▶ _Your goal_: Scan the material below for "from", then return each line that contains it.

▶ _Available records_:

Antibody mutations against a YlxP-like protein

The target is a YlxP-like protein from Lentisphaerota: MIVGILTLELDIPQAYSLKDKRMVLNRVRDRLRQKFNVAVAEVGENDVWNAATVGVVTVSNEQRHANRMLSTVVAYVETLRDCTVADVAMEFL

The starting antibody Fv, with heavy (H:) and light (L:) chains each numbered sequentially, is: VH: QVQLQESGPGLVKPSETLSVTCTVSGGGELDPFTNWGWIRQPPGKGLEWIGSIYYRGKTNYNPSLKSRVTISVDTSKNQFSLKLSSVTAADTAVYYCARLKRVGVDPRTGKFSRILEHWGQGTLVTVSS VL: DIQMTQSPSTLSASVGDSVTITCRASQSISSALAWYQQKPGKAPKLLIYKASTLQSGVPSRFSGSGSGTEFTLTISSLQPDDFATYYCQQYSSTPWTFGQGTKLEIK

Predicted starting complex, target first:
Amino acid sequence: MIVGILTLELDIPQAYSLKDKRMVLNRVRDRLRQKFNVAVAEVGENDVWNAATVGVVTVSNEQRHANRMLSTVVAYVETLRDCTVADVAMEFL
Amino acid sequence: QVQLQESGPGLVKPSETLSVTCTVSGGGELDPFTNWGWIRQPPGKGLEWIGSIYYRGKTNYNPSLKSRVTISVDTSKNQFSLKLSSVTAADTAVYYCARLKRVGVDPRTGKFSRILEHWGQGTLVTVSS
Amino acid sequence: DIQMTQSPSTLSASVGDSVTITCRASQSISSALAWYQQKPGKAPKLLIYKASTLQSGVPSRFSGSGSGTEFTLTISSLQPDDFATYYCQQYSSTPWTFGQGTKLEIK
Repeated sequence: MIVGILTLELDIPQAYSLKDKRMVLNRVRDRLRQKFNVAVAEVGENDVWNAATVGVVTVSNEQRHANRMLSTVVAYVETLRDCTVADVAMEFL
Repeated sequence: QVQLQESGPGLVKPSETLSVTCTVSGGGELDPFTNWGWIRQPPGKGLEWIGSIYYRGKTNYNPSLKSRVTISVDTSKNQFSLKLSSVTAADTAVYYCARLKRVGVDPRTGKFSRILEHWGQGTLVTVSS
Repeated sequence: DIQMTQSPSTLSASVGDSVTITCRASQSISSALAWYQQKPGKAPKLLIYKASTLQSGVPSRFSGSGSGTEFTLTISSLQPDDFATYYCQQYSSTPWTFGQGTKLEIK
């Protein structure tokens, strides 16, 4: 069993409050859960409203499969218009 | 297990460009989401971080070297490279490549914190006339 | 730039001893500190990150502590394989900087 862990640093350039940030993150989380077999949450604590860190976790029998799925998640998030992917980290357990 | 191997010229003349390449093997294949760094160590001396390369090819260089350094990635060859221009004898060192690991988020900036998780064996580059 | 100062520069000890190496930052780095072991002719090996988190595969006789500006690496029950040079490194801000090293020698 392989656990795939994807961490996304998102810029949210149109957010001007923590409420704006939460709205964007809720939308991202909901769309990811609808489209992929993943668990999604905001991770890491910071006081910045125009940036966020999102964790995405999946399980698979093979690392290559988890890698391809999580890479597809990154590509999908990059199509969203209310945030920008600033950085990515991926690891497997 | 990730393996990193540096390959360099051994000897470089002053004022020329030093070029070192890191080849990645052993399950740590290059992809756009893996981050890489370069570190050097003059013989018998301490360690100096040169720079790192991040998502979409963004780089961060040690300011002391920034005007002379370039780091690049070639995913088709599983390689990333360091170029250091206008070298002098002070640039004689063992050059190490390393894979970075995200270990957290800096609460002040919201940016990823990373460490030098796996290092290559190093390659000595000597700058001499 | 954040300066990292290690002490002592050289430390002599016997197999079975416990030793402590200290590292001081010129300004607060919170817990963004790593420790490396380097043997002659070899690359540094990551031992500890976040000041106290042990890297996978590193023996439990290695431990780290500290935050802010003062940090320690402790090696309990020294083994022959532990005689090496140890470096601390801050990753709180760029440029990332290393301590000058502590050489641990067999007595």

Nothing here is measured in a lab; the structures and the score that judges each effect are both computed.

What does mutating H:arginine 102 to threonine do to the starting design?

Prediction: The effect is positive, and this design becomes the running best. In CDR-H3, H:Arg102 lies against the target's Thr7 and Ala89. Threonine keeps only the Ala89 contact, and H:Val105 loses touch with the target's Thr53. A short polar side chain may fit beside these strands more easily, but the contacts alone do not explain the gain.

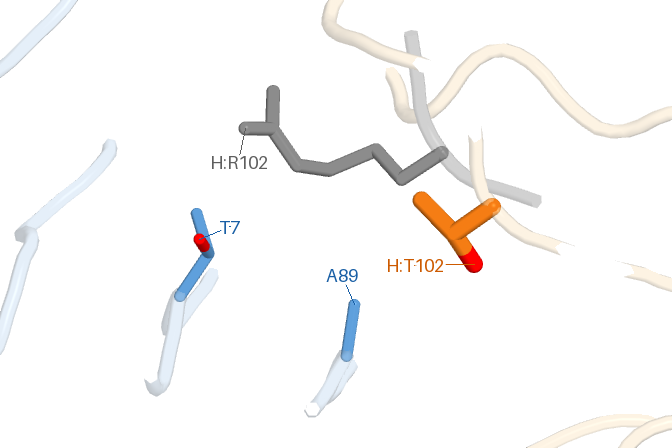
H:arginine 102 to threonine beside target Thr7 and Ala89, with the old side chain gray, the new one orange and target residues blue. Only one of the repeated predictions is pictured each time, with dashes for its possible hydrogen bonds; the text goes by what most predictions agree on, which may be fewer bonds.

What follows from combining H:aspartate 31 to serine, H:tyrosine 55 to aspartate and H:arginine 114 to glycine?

▶ _Your response_:
The target is a YlxP-like protein from Lentisphaerota: MIVGILTLELDIPQAYSLKDKRMVLNRVRDRLRQKFNVAVAEVGENDVWNAATVGVVTVSNEQRHANRMLSTVVAYVETLRDCTVADVAMEFL
What follows from combining H:aspartate 31 to serine, H:tyrosine 55 to aspartate and H:arginine 114 to glycine?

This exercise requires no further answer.